Wang is a loyal fan of the musical King’s Table, which features a man’s adventure on an island. “It is a tragedy of an idealist, but it converted into a belief for me: to do it anyway, even when it seems impossible,” she remarks.
Visitors gather at the lobby of the Wanping Theater in Xuhui district, watching excerpts staged by Chinese traditional opera performers. [Photo provided to China Daily]
Wang watched the musical almost every time she visited Shanghai. Once, when she couldn’t get a ticket, she even chose to stay by the theater door, just to listen to the play. Touched by her passion, a staff member opened the door slightly so she could hear more clearly.
Another “crazy” thing she did was that she admired one of the lead actors, Guo Hongxu (as Jon Olsen in the musical), so much that she wrote a 6,000-word essay with a friend, just to comb through and praise his acting skills. After a show, the ardent fan waited at the stage door to meet Guo and hand him the essay as a gift to show her appreciation for both the actor and the play.
These enthusiasts meet in theaters and outside, fostering friendships before and after the shows. For example, Wang once realized that the person sitting next to her during a performance was an internet acquaintance. She offered to share a blanket with Wang when the theater turned cold due to air conditioning, and they became friends afterward.
Xu Zihan, 21, a junior from Zhejiang Normal University who’s also a theatergoer, has been to Shanghai 16 times this year to binge-watch plays. Also to save money, she often dines at an inexpensive Japanese eatery near the Asia Building after a show. “It’s such a happy moment, as it is packed with theatergoers, and we talk about the performance while eating,” Xu says.
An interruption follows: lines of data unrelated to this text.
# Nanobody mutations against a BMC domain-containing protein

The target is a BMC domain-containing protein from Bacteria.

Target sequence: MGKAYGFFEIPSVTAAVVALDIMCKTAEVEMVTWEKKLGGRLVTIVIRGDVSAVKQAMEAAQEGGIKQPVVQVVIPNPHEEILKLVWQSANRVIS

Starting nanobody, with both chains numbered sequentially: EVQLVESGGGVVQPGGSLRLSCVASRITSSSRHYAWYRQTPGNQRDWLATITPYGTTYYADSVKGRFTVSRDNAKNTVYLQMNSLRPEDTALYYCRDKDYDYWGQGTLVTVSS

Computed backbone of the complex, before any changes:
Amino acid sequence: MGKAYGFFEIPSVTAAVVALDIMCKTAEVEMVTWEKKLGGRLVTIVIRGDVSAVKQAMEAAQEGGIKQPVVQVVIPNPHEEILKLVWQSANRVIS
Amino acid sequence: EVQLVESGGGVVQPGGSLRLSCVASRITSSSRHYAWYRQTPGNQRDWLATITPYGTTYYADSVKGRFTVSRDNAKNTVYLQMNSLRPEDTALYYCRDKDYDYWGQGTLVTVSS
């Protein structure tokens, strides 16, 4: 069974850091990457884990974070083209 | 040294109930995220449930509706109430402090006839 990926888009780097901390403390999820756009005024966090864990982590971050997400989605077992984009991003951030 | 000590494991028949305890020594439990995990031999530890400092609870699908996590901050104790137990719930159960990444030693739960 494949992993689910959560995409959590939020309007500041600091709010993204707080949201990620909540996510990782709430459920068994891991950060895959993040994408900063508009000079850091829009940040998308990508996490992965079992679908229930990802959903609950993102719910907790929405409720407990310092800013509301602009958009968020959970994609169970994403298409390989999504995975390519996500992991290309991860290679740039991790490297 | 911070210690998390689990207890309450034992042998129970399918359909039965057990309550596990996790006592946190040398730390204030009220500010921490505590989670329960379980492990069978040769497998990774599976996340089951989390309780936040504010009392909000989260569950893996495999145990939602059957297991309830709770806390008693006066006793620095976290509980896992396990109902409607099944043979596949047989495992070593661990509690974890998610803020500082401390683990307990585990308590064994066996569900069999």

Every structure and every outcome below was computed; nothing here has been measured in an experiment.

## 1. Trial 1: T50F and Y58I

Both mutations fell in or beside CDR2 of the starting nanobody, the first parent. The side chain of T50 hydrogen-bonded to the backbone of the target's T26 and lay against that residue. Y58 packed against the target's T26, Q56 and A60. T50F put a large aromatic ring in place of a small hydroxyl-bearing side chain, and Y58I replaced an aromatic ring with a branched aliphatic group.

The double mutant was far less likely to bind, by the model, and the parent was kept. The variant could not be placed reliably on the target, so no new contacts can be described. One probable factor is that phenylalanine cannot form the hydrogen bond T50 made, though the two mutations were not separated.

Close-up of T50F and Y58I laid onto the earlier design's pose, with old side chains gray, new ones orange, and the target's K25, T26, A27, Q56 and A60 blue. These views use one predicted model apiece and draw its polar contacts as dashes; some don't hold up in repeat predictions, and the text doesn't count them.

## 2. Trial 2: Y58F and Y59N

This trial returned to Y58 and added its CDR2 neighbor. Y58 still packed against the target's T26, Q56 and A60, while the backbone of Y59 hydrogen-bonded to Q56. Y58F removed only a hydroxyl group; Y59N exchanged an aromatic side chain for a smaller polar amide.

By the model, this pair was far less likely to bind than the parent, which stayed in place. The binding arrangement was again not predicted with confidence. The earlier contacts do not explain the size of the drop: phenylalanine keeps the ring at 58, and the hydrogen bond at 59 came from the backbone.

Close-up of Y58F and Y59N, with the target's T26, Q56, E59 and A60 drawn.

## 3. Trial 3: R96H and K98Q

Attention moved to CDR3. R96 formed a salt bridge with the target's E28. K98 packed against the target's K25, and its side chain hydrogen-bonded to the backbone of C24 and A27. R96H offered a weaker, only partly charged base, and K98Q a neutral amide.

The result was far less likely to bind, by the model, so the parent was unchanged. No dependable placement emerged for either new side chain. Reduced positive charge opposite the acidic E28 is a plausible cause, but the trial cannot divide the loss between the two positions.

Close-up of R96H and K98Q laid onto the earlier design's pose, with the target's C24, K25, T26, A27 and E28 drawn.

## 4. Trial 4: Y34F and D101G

Another way of cost saving is to find a mate with the same hobby to share a hotel room with, often in cheap youth hostels. “I have countless group chats for room-sharing in my phone, and through these, I’ve made many new friends,” she says.
Wang loves a quote from Xu Junshuo, 27, a well-known musical actor. He says: “Audiences may see the light onstage as stars while actors on the lit stage see the audience as a whole, dark sky. The light in the theater is not one-way — within the space, it lights up us all.”
For Wang, theater bingeing allows her to stray beyond her often boring routine, giving her quality time to let her imagination and fantasies run wild, and help her regain fresh energy while going back to real life.
“The charm of theater is endless. Every time I see tickets of future plays, I see it as a promise to meet friends again, inside and outside the theaters,” Wang says.